[[ GIVEN DATA open ]]
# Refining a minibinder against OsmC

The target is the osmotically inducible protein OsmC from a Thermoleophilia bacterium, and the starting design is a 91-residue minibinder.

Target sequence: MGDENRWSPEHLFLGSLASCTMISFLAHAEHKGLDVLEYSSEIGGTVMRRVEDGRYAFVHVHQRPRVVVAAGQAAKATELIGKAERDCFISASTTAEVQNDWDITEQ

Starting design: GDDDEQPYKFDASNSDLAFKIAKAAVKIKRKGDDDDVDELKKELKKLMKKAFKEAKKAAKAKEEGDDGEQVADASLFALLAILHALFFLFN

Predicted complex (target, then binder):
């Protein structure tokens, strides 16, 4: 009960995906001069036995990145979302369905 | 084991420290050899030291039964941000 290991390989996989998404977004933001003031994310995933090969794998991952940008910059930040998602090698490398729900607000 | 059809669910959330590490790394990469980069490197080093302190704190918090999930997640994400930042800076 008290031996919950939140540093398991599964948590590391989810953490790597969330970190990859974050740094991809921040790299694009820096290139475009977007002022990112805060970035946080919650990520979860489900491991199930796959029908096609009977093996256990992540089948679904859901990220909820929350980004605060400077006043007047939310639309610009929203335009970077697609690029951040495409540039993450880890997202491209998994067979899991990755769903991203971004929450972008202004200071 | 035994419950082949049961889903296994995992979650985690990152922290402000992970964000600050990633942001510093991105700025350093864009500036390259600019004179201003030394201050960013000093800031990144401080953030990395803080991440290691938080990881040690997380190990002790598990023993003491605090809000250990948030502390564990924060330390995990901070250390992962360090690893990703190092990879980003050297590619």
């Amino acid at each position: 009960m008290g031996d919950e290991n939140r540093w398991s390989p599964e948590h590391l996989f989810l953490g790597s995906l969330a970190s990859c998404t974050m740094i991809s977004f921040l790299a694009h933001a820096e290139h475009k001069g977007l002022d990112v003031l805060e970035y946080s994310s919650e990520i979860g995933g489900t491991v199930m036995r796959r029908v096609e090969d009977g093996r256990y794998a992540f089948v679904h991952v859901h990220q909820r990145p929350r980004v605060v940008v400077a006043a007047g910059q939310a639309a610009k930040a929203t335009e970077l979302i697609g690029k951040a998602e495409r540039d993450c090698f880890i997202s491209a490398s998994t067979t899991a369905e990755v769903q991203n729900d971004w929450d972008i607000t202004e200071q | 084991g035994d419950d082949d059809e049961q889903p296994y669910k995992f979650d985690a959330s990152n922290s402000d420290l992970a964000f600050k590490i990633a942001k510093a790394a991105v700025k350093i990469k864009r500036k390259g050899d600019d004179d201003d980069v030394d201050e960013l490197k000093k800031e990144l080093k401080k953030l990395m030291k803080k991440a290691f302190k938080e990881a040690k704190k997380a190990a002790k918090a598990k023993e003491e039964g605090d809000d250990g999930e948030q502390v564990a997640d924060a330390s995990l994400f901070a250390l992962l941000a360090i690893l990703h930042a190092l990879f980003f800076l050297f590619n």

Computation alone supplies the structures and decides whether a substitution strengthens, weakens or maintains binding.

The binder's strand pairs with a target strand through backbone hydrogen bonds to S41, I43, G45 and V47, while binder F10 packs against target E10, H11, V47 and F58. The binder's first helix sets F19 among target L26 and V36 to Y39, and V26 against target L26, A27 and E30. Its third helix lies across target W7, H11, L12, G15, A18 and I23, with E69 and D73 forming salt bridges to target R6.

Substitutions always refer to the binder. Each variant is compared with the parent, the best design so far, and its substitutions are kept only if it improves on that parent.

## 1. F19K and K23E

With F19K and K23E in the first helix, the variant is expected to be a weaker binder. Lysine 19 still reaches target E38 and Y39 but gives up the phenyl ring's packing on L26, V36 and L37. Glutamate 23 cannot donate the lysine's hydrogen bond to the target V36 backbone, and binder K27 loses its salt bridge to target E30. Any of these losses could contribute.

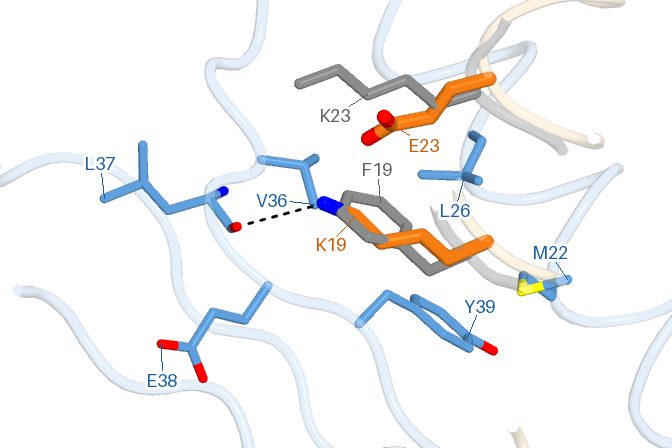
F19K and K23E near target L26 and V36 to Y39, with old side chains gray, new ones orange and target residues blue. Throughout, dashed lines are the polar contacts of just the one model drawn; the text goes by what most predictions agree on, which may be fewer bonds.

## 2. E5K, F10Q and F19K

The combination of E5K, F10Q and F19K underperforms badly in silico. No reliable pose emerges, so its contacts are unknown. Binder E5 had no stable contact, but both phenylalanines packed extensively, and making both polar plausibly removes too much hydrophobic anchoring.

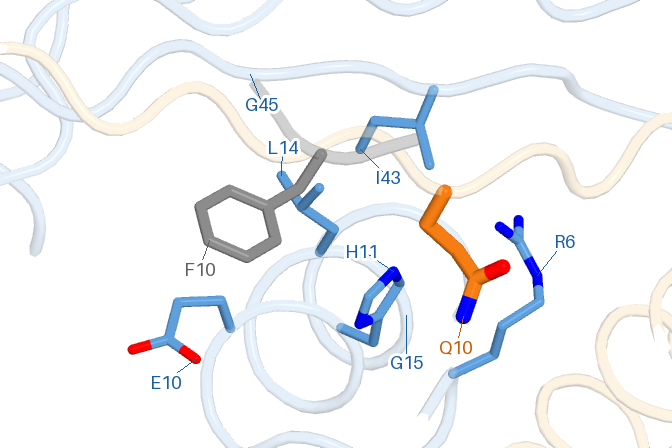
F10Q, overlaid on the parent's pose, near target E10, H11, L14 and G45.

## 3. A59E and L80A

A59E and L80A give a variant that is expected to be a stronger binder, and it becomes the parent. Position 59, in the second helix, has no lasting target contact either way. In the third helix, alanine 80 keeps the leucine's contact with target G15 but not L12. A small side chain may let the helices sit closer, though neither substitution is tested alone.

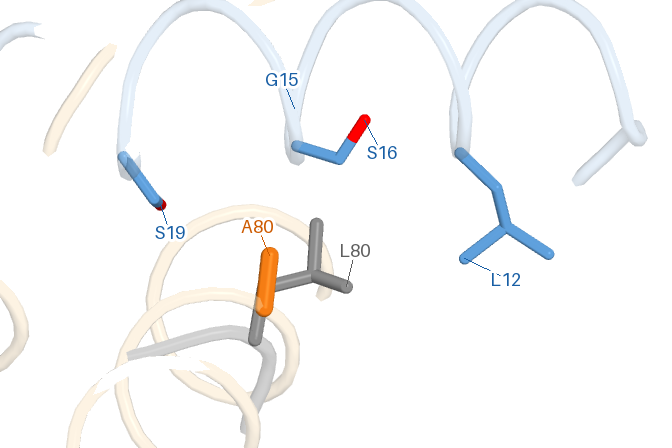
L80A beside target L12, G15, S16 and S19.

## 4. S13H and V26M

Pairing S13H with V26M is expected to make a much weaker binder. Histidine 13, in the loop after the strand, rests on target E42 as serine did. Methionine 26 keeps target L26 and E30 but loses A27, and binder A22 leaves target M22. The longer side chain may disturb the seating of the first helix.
[[ GIVEN DATA closed ]]
ABOUT THIS TASK => What belongs in the answer is each line of the listing that contains the word "OsmC".

RESPONSE TO THE TASK =>
# Refining a minibinder against OsmC
The target is the osmotically inducible protein OsmC from a Thermoleophilia bacterium, and the starting design is a 91-residue minibinder.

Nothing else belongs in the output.